The other perspective that adds to this thesis is the relationship between human curiosity and machine curiosity. What happens when both humans and the machines are curious entities? If the machine is programmed to seek novelty, to respond more strongly to unexpected behaviors, then it’s not just being used it’s being intrigued. And as participants play, experiment, and get bolder, the system evolves in response.

This interaction space becomes a playful ecosystem where the line between input and output blurs. It’s not just “you interact with the thing.” It’s: “you and the thing are learning how to be curious together.”

The interfaces are intentionally strange. Not sleek. Not rational. Weird. Silly. Maybe even a little annoying. Because when things don’t immediately “make sense,” we’re forced to slow down, to touch, to listen, to wonder. That’s where the fun begins. It’s an invitation to not know, to experiment anyway, and to be rewarded not with clarity but with surprise.

1-2 conceptual themes you want to investigate more over this term

1. Curiosity and Co-Creation between Human and Machine

How can a system be designed not just to respond to human interaction, but to participate in a cycle of curiosity and growth?

This theme looks at the dynamic between a curious human and a curious machine. How each influences the other’s development in an evolving feedback loop.

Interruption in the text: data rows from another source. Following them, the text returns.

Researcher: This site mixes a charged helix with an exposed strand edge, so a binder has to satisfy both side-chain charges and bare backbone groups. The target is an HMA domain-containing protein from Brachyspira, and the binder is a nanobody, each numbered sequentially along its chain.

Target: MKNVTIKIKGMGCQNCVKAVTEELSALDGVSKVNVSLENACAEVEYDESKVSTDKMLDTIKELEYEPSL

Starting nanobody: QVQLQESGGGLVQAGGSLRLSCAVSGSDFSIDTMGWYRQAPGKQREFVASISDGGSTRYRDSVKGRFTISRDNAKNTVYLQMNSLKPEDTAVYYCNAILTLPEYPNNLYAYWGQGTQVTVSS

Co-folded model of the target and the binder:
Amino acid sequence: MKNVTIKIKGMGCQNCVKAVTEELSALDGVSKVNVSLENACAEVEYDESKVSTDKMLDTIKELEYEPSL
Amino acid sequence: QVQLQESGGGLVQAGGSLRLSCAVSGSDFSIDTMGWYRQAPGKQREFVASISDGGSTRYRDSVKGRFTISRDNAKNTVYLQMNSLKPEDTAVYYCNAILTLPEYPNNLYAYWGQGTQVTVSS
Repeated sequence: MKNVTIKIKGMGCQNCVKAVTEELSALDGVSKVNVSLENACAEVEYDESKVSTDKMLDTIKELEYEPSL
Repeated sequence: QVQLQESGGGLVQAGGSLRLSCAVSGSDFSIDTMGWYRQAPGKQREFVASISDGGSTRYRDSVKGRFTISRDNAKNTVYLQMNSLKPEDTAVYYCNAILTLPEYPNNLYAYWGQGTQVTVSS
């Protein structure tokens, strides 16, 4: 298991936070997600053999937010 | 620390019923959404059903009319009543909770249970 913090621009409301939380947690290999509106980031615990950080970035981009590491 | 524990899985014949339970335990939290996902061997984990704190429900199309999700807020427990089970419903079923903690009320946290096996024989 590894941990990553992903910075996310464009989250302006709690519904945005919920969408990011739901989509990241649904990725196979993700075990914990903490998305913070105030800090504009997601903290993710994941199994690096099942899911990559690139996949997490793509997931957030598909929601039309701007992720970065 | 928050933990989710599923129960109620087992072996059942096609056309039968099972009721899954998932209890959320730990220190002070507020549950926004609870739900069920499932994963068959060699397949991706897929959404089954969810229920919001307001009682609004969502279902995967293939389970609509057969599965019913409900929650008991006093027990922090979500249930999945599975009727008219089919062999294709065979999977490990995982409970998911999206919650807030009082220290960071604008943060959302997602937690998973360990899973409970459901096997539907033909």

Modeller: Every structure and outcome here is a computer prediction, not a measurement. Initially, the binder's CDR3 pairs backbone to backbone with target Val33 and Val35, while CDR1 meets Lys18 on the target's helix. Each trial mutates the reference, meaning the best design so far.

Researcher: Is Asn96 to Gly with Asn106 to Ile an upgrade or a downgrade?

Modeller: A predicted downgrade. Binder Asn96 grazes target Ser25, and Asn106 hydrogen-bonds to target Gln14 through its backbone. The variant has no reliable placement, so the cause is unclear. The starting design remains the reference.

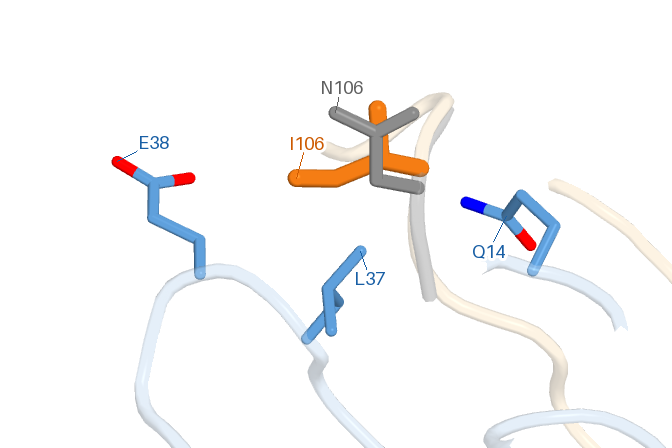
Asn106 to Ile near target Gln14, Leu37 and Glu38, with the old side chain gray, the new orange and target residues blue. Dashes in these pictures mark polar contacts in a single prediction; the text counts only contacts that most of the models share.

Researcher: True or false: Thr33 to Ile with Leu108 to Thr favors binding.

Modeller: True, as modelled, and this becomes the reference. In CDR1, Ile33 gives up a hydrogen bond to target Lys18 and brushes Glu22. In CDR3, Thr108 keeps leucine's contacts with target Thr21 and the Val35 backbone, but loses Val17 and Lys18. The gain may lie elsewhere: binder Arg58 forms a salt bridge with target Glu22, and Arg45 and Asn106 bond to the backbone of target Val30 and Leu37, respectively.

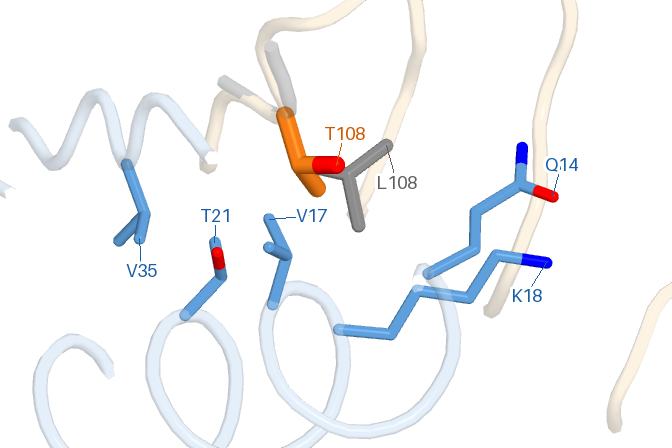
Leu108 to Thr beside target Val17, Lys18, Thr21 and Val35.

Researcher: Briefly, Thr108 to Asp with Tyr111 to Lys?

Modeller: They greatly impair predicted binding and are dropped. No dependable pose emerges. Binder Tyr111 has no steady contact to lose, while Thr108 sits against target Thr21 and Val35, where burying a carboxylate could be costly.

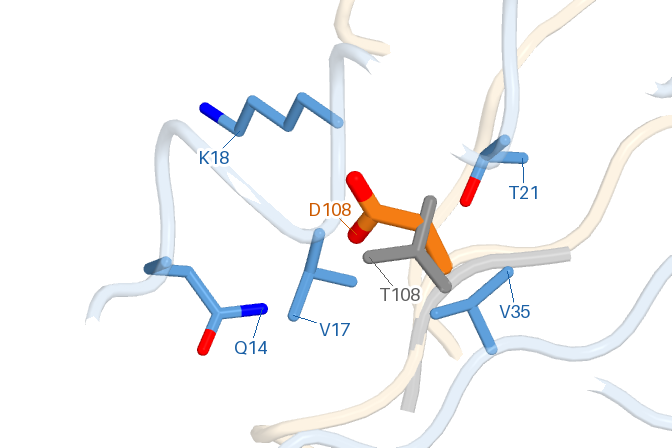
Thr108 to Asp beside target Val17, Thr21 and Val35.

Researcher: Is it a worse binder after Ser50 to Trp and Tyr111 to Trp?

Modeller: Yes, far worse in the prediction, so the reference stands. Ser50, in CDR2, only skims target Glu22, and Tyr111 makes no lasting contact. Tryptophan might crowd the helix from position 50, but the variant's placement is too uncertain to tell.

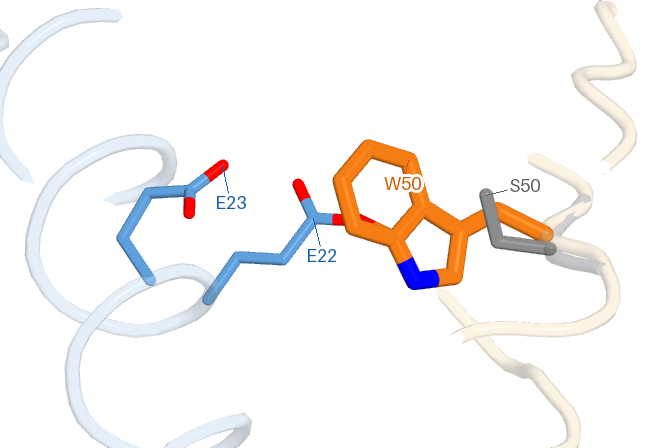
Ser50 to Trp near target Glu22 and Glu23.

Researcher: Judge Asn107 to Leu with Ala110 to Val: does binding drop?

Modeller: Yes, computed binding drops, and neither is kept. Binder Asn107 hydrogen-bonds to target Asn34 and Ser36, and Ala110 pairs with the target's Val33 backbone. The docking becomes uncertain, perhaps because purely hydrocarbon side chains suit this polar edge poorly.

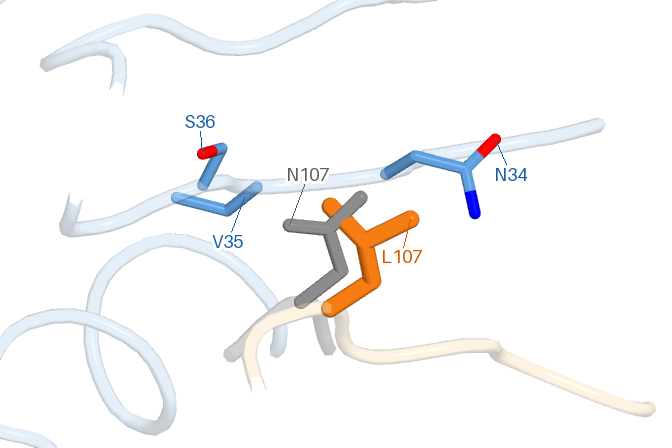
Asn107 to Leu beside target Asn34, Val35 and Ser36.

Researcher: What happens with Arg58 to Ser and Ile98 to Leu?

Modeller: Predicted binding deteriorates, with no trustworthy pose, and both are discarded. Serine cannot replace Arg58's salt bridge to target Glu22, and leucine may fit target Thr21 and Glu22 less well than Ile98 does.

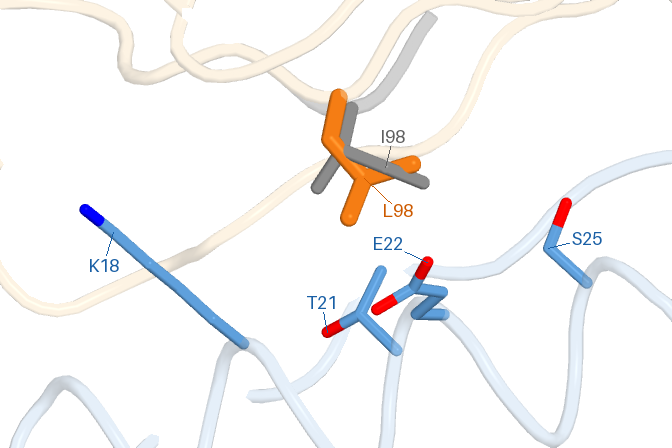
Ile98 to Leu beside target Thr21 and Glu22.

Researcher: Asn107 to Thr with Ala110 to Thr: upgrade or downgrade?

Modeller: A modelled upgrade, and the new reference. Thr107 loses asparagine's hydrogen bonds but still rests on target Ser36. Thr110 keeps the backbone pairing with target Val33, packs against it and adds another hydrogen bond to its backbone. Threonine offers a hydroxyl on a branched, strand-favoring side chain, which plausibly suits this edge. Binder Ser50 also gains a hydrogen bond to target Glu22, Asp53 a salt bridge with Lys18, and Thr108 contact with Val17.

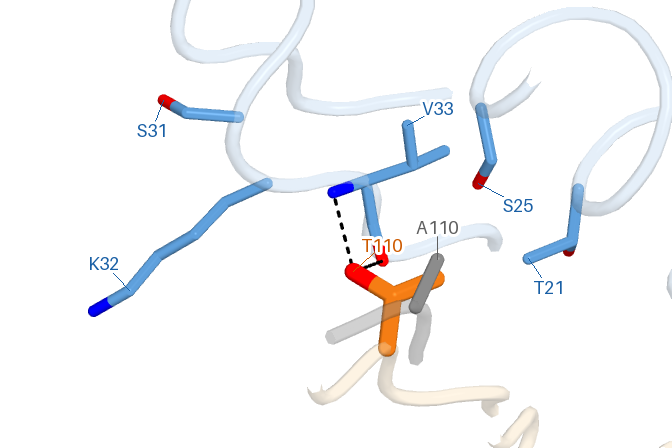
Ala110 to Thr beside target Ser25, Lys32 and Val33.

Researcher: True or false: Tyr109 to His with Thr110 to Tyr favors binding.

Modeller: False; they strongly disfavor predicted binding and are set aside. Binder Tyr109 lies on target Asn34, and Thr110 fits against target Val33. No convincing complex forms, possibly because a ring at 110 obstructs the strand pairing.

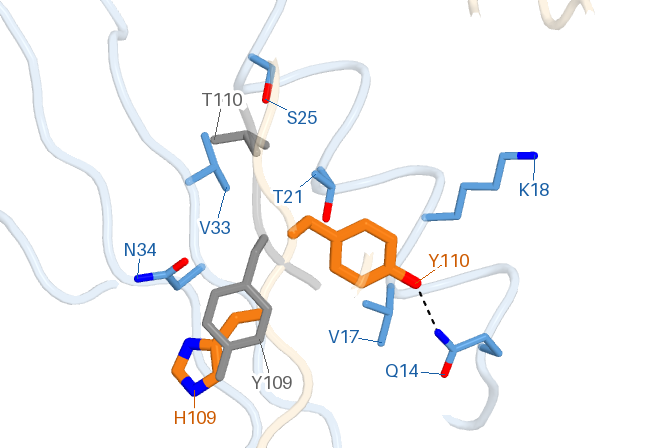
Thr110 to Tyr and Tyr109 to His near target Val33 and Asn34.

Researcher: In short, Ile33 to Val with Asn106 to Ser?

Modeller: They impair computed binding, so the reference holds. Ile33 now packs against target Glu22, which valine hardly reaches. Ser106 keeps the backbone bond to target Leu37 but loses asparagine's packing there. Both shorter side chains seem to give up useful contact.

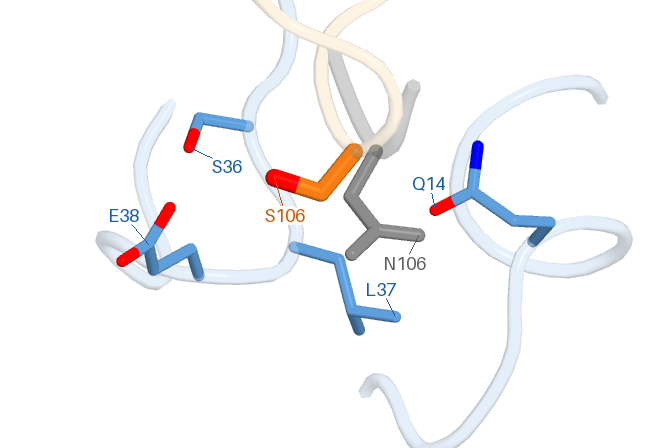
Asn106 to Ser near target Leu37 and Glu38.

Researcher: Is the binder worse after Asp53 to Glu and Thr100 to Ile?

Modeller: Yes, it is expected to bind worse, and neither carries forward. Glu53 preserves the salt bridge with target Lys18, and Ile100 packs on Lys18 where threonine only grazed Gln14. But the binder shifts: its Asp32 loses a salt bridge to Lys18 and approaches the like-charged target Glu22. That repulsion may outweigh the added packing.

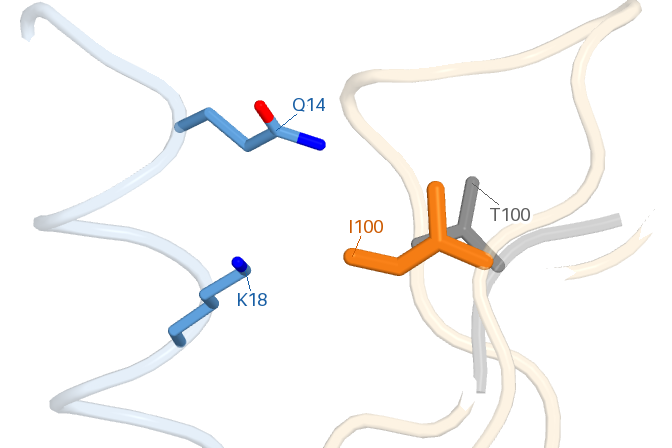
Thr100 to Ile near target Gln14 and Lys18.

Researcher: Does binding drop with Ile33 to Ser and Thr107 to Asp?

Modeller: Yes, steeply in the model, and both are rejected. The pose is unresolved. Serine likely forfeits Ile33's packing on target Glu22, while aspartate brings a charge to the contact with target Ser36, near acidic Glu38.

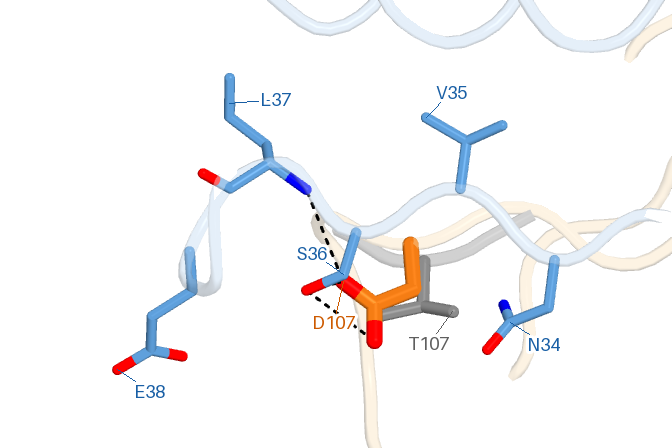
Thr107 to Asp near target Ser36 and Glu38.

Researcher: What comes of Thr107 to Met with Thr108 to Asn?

It questions what it means for a system to be curious, and how co-creation can emerge from a relationship where both agents explore, learn, and adapt over time.

2. Weird Interfaces as Invitations to Playful Exploration

What happens when we design intentionally strange, ambiguous, or non-instructive interfaces?

With this the focus is on how unusual modes of interaction can create deeper, more playful curiosity. Rather than telling participants what to do, weird interfaces encourage touch, experimentation and exploration. Where surprise or unpredictability then becomes a central mechanism to provoke engagement and emotional investment.